- **Prompt**
Which lines come from the start of the records through the line that holds "The target is Tubby"? Write them out word for word.

Records from a dataset:
++++++++++++++++++++

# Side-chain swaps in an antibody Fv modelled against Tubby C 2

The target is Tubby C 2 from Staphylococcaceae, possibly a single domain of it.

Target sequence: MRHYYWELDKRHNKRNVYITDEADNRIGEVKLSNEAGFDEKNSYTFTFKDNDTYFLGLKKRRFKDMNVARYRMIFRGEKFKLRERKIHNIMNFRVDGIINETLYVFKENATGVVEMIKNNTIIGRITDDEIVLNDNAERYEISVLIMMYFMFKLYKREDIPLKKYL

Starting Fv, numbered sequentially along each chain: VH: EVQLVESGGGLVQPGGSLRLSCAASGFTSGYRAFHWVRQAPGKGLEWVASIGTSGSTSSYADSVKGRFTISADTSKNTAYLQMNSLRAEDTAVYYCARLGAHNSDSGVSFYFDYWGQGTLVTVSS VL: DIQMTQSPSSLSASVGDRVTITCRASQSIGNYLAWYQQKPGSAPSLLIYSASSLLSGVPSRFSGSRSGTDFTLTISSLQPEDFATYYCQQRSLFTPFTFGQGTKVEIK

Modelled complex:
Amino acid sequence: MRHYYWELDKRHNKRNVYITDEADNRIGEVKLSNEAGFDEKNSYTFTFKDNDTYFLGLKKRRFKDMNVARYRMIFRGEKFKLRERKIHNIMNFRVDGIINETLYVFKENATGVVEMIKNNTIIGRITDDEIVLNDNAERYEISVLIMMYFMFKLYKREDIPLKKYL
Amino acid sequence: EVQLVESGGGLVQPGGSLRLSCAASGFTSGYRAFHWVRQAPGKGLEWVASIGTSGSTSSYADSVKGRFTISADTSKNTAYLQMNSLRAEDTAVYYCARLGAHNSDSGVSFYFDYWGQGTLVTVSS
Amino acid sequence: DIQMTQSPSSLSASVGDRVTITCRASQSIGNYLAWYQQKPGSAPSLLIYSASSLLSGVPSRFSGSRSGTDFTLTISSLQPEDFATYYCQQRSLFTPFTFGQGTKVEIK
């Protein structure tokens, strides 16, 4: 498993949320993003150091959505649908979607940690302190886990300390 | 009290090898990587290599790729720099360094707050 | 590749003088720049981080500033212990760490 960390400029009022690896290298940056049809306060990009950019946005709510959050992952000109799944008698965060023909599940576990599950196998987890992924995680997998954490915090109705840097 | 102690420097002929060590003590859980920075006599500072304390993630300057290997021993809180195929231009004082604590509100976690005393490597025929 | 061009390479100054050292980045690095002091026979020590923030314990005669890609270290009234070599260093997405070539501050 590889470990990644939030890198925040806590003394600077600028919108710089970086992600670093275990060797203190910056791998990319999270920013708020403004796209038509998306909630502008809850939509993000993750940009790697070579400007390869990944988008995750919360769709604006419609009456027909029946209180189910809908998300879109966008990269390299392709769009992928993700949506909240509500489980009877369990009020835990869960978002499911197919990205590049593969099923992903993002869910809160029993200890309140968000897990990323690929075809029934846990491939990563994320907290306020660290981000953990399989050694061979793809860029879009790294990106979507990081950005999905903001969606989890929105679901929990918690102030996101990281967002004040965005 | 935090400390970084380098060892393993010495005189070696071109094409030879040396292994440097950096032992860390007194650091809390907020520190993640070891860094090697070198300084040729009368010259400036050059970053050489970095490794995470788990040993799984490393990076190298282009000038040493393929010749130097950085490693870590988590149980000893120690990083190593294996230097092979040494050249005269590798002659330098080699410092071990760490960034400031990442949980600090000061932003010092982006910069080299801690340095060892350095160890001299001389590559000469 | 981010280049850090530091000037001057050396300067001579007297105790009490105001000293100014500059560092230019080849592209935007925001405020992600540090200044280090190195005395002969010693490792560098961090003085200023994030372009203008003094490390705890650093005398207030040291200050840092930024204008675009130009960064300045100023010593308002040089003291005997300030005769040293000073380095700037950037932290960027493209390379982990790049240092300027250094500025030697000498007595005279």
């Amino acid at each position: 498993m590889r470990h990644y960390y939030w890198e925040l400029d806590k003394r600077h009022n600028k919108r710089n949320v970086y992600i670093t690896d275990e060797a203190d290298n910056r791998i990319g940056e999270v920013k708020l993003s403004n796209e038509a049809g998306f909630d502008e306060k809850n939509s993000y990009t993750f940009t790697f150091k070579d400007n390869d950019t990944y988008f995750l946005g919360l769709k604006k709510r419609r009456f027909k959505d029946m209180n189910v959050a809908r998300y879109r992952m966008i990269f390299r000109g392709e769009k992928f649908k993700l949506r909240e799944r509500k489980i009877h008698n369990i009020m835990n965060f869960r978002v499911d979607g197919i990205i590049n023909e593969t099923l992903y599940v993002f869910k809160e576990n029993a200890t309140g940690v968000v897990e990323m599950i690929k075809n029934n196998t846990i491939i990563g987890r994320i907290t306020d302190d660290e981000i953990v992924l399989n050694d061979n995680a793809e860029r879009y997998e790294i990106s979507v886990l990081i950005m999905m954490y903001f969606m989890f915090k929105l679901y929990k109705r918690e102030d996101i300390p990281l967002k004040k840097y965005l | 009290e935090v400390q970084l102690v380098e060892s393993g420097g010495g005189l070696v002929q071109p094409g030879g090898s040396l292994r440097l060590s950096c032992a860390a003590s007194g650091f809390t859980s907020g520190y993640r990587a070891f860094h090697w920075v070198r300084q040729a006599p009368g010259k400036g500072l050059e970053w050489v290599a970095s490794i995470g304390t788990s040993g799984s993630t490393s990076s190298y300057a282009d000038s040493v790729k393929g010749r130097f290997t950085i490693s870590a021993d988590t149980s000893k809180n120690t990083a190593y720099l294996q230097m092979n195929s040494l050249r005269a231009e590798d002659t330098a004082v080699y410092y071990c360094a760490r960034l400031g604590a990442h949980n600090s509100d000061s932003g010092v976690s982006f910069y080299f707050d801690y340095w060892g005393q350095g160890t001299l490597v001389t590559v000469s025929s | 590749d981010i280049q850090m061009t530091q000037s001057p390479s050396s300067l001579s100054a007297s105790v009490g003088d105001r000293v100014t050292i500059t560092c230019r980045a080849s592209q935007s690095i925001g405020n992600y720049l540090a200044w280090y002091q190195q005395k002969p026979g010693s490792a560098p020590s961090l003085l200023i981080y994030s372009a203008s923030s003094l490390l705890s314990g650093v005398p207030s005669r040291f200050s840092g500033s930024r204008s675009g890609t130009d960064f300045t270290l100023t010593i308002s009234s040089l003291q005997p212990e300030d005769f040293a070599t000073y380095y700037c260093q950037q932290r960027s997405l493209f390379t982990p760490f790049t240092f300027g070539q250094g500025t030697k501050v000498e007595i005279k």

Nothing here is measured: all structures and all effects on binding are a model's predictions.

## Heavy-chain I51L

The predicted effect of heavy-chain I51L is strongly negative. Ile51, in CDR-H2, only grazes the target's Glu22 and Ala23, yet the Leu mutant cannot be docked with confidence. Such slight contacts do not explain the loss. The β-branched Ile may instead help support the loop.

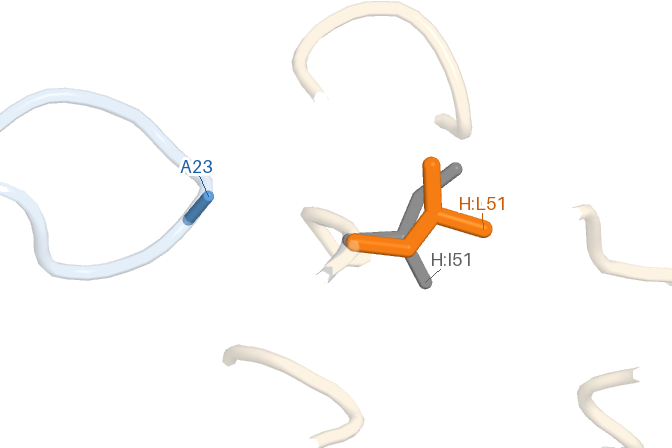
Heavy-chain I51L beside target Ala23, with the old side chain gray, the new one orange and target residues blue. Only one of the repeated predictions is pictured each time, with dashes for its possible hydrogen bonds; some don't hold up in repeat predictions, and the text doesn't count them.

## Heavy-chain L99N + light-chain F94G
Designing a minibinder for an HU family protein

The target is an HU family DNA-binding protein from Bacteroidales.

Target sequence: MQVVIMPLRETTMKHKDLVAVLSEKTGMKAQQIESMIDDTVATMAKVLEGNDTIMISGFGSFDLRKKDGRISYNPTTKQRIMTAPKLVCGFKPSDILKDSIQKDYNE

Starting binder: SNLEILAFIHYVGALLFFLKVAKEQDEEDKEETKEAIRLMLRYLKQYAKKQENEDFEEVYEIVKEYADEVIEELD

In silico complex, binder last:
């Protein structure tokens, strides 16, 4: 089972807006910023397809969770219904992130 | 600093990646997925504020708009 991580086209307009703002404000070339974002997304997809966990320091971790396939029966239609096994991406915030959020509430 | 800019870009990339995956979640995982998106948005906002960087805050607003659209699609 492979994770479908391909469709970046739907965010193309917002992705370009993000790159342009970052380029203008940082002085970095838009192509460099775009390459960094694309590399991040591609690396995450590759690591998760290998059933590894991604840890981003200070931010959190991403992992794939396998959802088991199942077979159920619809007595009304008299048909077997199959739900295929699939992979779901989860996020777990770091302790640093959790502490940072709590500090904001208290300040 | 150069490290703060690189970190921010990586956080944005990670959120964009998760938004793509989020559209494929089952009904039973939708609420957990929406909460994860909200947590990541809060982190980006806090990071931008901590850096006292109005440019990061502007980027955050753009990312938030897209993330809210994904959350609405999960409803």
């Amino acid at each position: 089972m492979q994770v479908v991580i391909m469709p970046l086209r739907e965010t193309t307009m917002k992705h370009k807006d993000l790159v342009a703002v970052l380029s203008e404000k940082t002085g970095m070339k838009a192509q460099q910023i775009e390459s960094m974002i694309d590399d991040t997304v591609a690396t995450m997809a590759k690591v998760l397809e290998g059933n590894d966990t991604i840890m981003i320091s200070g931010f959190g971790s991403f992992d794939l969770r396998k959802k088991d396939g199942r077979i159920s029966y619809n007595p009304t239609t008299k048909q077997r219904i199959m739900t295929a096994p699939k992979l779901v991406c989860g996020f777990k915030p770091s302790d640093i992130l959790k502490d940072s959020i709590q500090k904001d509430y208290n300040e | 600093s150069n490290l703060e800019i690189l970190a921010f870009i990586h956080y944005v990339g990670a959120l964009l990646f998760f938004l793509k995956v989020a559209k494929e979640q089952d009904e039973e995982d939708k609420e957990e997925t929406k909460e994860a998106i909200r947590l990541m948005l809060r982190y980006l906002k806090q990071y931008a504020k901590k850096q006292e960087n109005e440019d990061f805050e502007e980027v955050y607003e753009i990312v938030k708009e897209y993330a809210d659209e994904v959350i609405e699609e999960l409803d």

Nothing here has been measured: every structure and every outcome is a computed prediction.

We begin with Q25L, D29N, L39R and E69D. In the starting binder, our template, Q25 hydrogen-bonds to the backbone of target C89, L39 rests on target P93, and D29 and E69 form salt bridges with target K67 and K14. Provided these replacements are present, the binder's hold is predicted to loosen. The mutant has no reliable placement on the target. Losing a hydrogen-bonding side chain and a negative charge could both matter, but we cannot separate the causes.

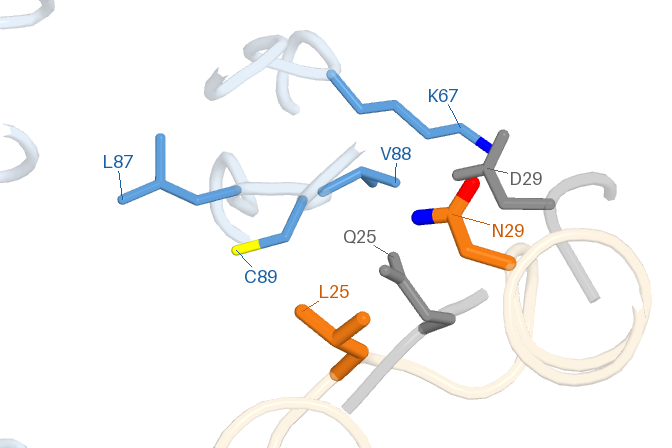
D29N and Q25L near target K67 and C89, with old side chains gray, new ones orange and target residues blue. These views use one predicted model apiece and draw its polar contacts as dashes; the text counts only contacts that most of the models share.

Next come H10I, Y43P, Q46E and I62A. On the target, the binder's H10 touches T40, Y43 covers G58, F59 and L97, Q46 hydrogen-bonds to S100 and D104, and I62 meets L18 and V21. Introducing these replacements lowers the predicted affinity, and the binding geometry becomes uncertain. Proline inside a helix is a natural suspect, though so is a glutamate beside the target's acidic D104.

++++++++++++++++++++

- **Response to the task**
# Side-chain swaps in an antibody Fv modelled against Tubby C 2

The target is Tubby C 2 from Staphylococcaceae, possibly a single domain of it.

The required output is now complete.